Price-Agnostic Institutional Buying

Central banks and entities like Tether—which bought more gold than any central bank last year—purchase without regard to daily charts or economic factors, decoupling gold from traditional inflation expectations.

Sentiment Remains Conservative

Current buying stems from fears of fiat currency debasement and geopolitical chaos rather than the generalist investor participation that characterized previous tops.

⛏️ Gold Miners Valuation 3 insights

Better Value Than Two Years Ago

Companies like Agnico Eagle offer superior value today than at half the price because mining costs have remained stable while gold prices tripled, creating massive cash flow leverage.

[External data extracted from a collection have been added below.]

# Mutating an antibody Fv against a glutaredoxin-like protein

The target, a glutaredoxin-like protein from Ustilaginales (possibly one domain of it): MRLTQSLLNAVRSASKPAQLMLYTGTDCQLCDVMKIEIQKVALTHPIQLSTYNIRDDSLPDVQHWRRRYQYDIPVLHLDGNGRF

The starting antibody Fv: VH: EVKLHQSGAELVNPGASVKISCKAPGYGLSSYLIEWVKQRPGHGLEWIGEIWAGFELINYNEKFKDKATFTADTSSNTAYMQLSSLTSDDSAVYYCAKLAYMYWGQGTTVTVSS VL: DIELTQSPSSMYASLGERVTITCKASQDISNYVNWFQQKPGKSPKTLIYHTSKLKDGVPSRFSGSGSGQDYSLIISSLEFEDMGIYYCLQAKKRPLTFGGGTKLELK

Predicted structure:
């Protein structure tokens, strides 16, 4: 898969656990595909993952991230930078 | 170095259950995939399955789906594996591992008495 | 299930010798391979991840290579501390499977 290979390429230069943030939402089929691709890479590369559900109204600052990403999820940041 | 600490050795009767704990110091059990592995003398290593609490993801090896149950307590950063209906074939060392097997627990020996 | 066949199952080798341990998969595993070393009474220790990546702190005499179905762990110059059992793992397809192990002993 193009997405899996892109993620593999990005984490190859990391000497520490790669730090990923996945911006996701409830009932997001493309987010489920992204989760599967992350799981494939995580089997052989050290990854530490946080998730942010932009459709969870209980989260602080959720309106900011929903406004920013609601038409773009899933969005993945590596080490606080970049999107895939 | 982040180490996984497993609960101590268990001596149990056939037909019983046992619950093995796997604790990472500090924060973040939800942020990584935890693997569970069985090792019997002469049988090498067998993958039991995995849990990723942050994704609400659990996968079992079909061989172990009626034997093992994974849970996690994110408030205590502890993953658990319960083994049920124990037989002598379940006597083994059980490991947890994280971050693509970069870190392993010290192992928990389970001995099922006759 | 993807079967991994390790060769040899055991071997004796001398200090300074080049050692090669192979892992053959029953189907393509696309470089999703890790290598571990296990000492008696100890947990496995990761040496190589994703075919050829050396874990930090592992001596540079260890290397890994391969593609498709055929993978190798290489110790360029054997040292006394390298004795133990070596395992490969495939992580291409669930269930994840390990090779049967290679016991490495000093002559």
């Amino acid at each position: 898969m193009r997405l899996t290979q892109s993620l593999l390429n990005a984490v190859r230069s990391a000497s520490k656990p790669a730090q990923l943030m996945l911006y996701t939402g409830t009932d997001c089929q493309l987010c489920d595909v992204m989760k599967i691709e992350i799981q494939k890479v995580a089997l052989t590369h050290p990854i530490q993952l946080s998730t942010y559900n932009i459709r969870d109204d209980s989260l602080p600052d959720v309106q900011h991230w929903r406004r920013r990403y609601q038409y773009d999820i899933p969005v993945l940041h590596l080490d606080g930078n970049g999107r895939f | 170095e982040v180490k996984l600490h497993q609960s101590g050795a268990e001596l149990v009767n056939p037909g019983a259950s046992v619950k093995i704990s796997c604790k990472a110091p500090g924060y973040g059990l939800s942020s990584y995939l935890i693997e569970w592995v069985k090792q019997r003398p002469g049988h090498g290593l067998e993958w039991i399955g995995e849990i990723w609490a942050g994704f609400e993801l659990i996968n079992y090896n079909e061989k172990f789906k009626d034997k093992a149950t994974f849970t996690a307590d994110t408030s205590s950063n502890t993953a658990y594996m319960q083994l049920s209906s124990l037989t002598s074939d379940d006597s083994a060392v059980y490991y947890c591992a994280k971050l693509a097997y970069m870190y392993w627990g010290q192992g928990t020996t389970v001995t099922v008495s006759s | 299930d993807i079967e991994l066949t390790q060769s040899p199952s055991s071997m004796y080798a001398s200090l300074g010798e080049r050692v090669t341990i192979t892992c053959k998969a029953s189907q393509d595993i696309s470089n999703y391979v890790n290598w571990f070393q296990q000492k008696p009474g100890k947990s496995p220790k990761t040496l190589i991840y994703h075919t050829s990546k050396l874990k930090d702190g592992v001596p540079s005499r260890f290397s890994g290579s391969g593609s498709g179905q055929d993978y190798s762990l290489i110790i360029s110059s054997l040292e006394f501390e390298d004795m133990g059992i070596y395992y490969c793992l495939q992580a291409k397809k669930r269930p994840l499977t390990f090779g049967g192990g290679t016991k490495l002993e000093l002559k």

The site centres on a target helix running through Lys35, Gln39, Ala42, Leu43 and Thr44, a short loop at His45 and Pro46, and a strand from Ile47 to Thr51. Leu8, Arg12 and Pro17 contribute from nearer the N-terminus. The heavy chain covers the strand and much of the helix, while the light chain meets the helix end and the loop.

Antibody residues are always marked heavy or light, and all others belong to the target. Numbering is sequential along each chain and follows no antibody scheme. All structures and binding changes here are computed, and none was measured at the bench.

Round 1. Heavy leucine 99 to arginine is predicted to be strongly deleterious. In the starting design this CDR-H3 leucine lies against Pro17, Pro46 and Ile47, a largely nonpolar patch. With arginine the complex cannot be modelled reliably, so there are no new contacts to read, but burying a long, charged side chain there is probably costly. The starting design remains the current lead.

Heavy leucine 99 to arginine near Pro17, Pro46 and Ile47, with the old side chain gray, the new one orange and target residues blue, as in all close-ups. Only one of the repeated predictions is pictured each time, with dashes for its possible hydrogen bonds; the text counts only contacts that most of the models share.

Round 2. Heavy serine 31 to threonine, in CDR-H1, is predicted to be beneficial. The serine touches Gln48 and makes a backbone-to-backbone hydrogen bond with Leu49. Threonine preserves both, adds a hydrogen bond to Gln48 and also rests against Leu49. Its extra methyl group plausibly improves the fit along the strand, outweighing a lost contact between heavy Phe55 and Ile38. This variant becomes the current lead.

Massive Operating Leverage

With stagnant production costs and rising metal prices, miners' cash flows and reserve values have increased multi-fold, making them cheaper on valuation metrics despite higher share prices.

Retail Absence Signals Upside

The lack of inflows into vehicles like GDX—primarily used by generalist investors and financial planners—suggests significant upside remains before sentiment reaches 2011-style peaks.

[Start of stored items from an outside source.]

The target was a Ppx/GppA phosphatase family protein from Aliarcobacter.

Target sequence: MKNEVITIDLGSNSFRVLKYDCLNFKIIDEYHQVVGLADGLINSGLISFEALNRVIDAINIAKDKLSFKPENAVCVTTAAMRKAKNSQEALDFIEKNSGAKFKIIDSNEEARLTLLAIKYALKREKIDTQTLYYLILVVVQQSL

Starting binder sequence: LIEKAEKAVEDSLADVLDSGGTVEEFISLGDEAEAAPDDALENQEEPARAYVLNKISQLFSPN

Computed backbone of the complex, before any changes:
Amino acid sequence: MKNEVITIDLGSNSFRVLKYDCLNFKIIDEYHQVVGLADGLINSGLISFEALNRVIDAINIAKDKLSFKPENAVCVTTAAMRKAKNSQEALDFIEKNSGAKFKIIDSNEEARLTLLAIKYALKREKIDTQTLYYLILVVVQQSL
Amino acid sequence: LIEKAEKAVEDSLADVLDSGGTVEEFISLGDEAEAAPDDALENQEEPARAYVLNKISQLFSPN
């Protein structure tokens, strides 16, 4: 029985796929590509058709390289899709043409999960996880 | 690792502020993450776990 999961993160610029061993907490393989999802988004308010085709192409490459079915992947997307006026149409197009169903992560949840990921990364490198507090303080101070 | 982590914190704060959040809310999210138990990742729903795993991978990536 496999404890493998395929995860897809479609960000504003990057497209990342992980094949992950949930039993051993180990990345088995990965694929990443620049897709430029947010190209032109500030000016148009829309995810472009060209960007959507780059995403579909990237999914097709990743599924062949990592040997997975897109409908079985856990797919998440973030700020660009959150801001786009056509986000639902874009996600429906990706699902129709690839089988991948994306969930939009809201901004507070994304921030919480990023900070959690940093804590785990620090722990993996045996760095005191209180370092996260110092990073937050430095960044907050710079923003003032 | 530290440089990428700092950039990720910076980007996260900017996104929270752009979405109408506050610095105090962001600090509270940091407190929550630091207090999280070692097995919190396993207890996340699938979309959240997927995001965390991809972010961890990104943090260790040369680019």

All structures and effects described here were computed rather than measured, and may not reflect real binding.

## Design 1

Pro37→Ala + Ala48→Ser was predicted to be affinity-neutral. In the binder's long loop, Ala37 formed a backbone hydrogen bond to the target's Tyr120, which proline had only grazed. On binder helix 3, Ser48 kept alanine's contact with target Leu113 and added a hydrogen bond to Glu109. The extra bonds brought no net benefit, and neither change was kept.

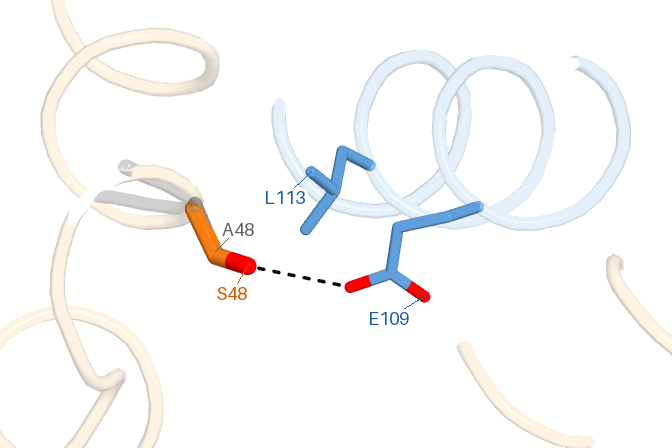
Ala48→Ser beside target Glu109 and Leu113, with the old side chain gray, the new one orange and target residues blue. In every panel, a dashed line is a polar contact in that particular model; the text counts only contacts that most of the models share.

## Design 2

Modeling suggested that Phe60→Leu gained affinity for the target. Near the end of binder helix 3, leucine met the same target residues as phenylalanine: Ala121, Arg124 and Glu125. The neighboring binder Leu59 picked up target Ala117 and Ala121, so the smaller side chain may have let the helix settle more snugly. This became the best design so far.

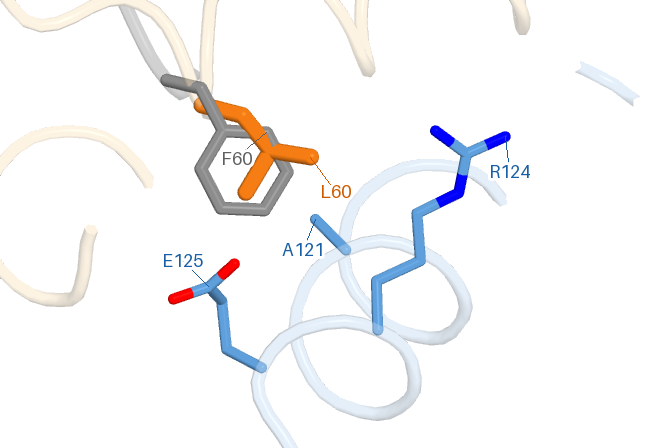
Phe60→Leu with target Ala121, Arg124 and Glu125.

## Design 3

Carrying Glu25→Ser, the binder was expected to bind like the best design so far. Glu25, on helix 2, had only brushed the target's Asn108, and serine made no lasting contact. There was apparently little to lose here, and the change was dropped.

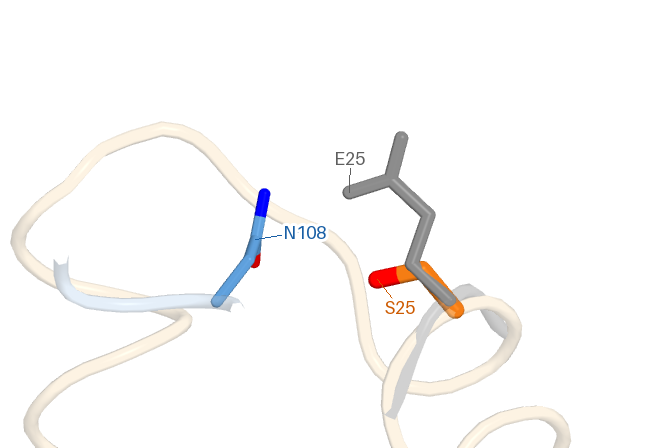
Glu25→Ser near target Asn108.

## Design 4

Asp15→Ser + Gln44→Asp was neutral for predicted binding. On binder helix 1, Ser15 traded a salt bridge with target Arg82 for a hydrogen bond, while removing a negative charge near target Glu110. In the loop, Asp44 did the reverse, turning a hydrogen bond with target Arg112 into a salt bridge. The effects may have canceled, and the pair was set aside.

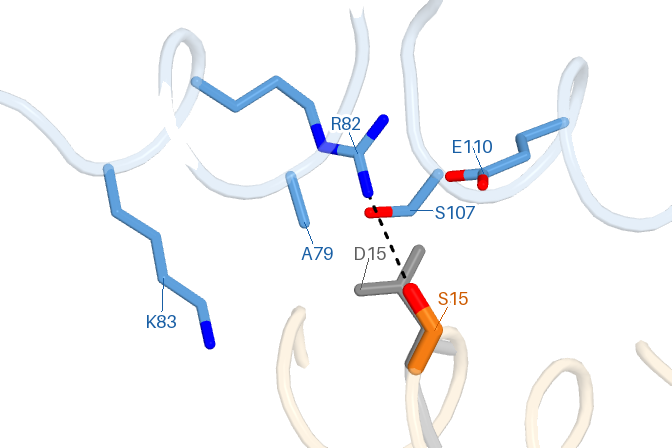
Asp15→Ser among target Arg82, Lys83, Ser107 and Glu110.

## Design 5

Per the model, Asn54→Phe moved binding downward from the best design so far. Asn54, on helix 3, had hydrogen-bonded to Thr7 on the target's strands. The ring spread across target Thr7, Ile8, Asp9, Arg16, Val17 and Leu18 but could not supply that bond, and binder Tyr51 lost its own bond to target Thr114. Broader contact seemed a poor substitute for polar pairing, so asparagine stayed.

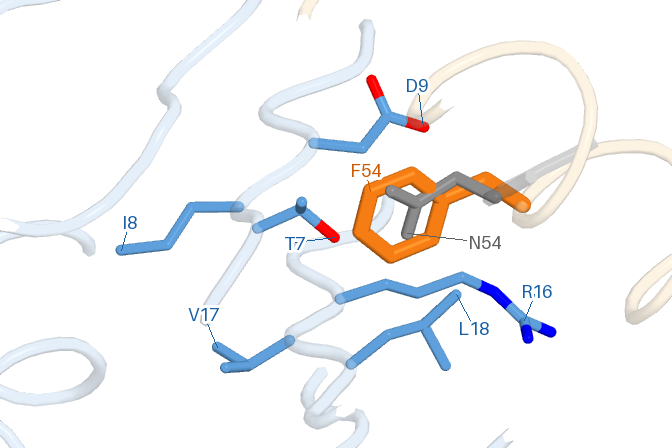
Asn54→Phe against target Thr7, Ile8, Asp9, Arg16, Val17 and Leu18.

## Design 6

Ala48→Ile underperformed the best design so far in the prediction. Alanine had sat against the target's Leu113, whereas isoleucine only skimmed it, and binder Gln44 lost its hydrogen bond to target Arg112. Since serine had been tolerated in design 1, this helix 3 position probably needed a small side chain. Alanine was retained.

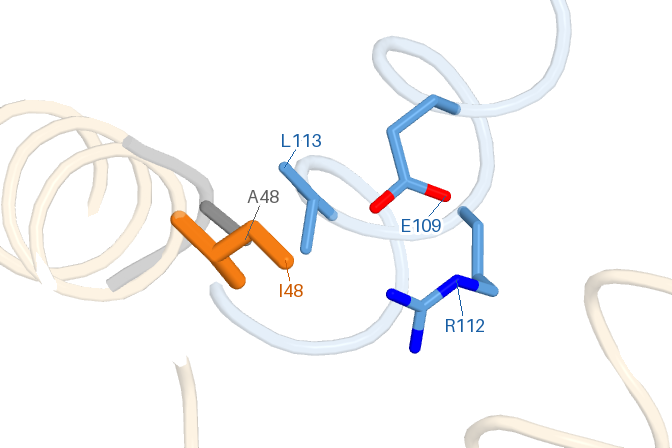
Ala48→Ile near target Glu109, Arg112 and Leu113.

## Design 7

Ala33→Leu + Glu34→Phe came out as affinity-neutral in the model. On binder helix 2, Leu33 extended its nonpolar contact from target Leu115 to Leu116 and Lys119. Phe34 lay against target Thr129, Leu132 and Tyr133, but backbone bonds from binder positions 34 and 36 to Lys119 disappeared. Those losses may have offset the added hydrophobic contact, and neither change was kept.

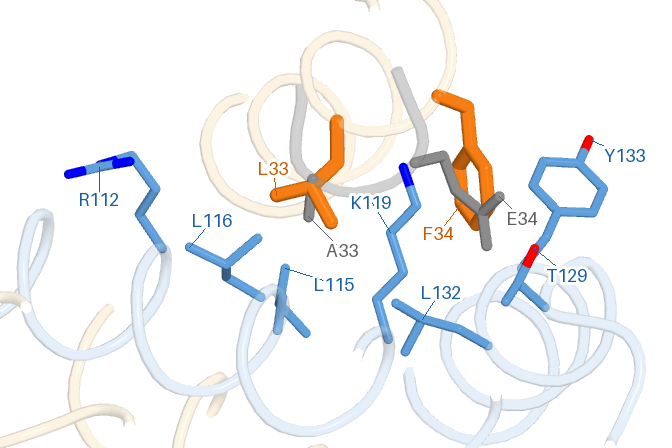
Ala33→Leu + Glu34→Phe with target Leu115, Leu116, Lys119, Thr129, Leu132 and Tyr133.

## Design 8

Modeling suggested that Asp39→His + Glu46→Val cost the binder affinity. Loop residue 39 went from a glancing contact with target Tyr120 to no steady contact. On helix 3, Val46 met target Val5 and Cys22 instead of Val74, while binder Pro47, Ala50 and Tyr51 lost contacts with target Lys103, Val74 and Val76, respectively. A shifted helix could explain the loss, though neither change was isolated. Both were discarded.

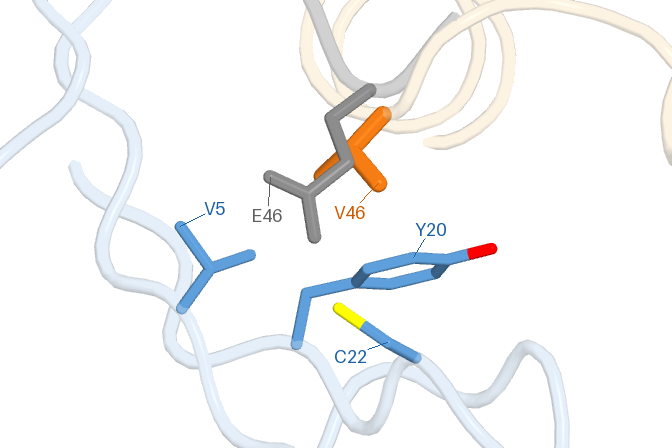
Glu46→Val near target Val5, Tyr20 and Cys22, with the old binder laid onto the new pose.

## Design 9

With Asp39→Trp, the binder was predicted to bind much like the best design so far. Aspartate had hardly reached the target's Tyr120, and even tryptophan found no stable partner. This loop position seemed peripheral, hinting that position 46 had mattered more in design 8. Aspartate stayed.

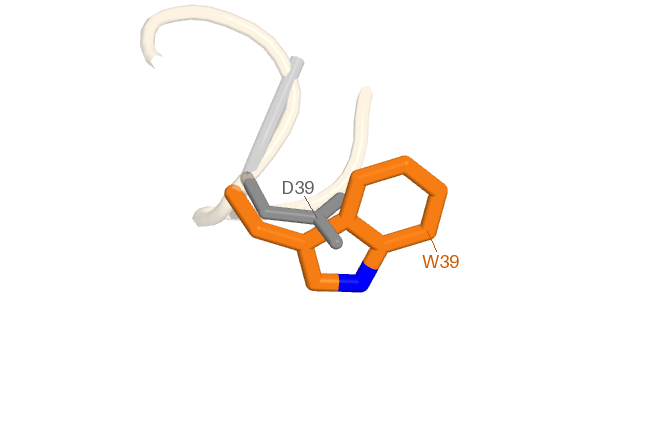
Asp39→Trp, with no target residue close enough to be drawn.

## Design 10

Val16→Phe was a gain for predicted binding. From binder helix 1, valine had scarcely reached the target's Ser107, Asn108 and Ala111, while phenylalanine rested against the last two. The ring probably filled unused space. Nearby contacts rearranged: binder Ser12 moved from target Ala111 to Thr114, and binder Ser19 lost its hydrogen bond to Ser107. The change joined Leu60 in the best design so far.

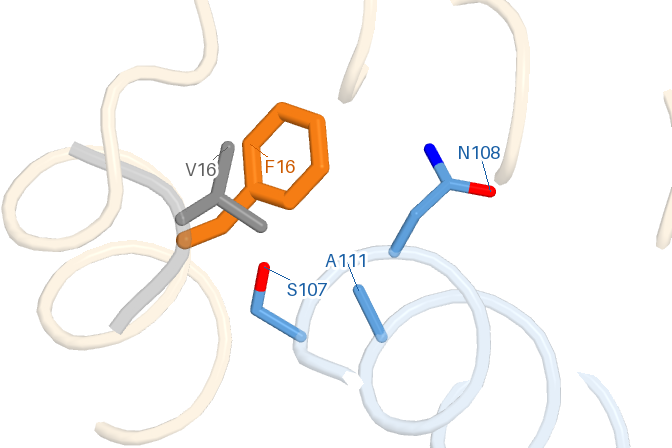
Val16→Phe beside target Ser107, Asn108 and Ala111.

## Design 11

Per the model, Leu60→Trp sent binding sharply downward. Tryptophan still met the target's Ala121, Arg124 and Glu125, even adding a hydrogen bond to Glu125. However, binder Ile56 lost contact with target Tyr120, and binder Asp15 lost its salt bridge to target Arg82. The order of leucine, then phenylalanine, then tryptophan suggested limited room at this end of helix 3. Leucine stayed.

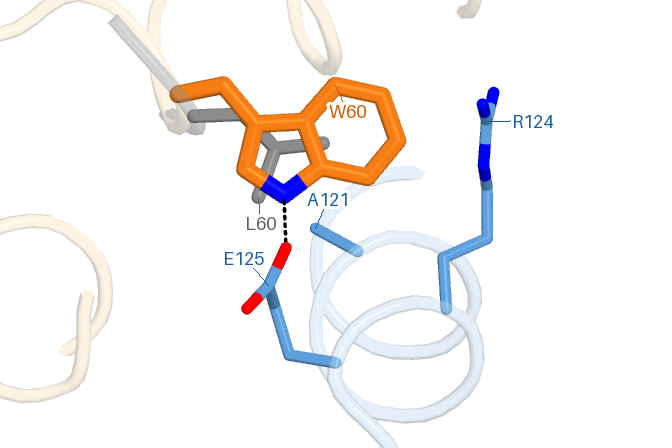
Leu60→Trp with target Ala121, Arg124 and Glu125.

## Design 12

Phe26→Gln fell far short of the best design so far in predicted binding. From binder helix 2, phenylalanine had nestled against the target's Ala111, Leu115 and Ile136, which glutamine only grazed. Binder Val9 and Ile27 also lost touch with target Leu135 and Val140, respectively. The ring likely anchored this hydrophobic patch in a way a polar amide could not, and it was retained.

📉 Macro Risks & Fixed Income 3 insights

Stock Market Primed for Fall

US equities remain elevated solely due to automatic 401k flows into passive S&P funds, creating structural vulnerability when employment eventually weakens.

Long Bond Demand Collapse

Rational investors refuse to hold 30-year US Treasuries at current yields, forcing Treasury Secretary Bessant to issue exclusively at the short end while seeking alternative demand through stable coin legislation.

Monetary Policy Easing Ahead

Fed policy will loosen further regardless of leadership changes, with the Treasury potentially promoting stable coins as a backdoor mechanism to create artificial demand for government debt.

Commodity Diversification 2 insights

Oil's Contrarian Opportunity

Oil is the most hated commodity based on unrealistic fossil-free transition narratives, creating value for patient investors as energy demand will persist for decades.

Copper Relative Value

While gold reaches new highs, copper remains relatively undervalued compared to gold despite hitting its own record prices and facing structural supply constraints.

Bottom Line

Investors should overweight gold miners for leverage to continued institutional buying, avoid long-duration US Treasuries due to structural demand weakness, and consider contrarian positions in oil while remaining cautious on passive-fund-propped US equities.